### What the task asks
Of the entries below, restate word for word only the section that runs from the line with "Folding the sequences" to the line with "16, 4: 079954996780740099996602510059993409459950962690206190", counting both ends.
START Data for this exercise
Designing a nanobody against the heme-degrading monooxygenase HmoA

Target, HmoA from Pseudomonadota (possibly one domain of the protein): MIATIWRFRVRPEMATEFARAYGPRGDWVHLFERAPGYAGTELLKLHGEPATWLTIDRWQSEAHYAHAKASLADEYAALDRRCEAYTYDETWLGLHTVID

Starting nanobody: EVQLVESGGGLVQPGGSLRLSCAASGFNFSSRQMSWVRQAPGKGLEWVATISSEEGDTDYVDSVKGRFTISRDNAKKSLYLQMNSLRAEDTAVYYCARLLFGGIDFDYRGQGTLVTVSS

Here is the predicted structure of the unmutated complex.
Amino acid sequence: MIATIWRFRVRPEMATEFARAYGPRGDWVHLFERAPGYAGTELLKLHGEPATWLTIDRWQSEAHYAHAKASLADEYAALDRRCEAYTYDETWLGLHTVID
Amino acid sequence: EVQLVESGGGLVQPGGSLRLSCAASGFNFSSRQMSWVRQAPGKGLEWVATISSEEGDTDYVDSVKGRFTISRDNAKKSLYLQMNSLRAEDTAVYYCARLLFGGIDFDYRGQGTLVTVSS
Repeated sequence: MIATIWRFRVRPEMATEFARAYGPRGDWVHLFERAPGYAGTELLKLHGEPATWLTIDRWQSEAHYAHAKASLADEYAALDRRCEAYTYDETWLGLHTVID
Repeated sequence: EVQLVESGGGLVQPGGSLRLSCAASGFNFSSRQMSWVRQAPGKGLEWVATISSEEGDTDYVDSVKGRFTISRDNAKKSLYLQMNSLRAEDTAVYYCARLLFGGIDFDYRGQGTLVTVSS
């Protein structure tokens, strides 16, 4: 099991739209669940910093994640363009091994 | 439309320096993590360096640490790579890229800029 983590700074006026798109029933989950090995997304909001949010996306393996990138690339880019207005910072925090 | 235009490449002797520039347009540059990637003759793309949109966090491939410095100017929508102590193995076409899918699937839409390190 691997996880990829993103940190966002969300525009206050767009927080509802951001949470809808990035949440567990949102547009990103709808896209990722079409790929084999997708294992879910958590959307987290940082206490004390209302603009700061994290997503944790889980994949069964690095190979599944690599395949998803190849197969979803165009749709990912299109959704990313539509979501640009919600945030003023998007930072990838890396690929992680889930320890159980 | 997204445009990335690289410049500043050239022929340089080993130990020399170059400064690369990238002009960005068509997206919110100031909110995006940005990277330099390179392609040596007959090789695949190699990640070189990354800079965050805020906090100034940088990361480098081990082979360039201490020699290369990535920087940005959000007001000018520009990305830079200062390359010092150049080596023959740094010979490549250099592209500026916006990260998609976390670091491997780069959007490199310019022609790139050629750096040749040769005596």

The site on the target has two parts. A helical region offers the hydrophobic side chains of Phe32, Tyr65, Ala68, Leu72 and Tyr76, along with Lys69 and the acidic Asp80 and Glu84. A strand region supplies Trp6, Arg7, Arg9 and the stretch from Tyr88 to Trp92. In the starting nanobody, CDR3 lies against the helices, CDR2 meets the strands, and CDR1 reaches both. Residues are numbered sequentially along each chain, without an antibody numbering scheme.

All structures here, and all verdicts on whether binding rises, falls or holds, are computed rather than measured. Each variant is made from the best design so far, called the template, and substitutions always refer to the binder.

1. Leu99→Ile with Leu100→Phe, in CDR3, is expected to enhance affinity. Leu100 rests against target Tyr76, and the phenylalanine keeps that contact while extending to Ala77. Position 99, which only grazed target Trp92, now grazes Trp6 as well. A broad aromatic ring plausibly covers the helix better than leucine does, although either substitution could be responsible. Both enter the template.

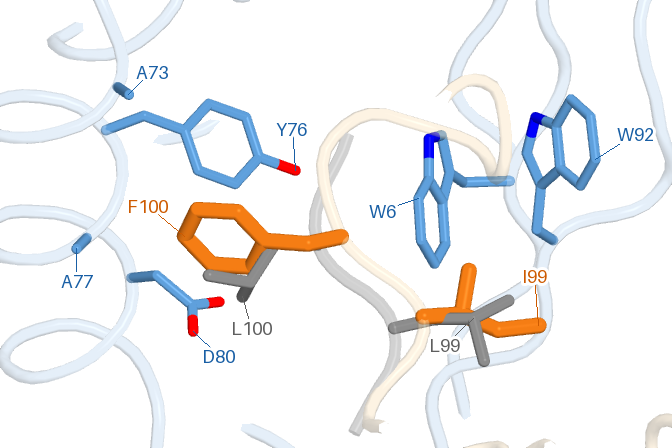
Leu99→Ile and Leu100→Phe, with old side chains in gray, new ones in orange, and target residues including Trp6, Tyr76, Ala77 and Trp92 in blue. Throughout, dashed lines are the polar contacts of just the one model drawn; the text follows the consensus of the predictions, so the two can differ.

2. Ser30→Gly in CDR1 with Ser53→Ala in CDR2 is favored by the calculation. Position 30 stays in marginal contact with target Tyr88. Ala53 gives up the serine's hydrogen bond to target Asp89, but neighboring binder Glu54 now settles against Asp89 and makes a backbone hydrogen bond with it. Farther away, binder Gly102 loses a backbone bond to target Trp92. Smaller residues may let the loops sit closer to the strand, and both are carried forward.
END Data for this exercise
START Data for this exercise
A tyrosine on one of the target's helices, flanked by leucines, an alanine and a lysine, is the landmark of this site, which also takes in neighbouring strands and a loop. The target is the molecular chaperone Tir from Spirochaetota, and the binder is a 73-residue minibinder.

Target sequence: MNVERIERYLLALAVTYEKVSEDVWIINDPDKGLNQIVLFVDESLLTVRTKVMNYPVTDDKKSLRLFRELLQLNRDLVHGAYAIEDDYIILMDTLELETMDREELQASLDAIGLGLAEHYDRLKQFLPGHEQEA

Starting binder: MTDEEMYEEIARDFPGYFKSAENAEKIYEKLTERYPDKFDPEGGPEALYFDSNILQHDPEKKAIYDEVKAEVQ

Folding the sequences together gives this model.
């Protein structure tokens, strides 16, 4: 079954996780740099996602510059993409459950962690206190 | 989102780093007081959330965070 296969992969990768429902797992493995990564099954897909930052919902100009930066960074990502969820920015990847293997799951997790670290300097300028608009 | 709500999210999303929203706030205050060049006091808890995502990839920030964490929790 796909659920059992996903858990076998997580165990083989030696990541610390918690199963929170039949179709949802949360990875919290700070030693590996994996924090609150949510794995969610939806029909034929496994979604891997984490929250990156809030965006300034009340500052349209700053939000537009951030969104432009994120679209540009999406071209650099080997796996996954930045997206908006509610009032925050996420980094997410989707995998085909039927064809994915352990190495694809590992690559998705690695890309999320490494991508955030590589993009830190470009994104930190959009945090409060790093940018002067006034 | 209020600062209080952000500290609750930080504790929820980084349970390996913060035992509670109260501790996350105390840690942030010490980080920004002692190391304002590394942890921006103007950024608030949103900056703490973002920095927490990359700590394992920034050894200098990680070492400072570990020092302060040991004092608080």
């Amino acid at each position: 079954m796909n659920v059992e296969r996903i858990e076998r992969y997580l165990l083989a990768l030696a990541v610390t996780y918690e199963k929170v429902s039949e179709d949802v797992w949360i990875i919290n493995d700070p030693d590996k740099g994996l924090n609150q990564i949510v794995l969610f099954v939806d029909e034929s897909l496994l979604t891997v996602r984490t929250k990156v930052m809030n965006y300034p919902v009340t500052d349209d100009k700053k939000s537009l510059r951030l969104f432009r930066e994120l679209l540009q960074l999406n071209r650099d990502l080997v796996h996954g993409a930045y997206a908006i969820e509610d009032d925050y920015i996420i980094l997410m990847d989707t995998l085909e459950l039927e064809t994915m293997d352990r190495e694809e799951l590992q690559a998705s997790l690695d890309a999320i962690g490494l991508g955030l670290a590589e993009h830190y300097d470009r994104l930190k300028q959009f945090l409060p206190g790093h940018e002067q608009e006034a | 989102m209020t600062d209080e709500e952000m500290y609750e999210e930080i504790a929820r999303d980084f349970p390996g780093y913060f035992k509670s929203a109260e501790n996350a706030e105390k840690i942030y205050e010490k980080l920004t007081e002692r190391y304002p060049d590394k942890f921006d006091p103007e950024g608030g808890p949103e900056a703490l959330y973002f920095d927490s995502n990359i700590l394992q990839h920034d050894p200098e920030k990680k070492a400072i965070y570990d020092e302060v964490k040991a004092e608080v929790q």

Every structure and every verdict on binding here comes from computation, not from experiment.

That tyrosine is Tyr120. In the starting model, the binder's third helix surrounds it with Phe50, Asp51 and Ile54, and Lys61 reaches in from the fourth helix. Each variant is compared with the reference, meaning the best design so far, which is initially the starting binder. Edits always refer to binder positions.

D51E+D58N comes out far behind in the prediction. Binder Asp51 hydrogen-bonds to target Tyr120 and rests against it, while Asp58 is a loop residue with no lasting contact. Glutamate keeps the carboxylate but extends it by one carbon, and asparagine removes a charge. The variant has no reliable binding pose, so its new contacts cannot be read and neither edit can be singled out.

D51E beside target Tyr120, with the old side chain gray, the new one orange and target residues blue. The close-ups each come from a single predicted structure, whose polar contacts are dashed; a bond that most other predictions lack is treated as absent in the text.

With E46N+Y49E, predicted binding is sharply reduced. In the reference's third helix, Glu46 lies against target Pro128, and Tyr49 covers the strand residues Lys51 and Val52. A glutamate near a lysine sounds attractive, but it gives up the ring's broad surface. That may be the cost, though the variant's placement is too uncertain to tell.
END Data for this exercise
### Answer box
Folding the sequences together gives this model.
């Protein structure tokens, strides 16, 4: 079954996780740099996602510059993409459950962690206190 | 989102780093007081959330965070 296969992969990768429902797992493995990564099954897909930052919902100009930066960074990502969820920015990847293997799951997790670290300097300028608009 | 709500999210999303929203706030205050060049006091808890995502990839920030964490929790 796909659920059992996903858990076998997580165990083989030696990541610390918690199963929170039949179709949802949360990875919290700070030693590996994996924090609150949510794995969610939806029909034929496994979604891997984490929250990156809030965006300034009340500052349209700053939000537009951030969104432009994120679209540009999406071209650099080997796996996954930045997206908006509610009032925050996420980094997410989707995998085909039927064809994915352990190495694809590992690559998705690695890309999320490494991508955030590589993009830190470009994104930190959009945090409060790093940018002067006034 | 209020600062209080952000500290609750930080504790929820980084349970390996913060035992509670109260501790996350105390840690942030010490980080920004002692190391304002590394942890921006103007950024608030949103900056703490973002920095927490990359700590394992920034050894200098990680070492400072570990020092302060040991004092608080």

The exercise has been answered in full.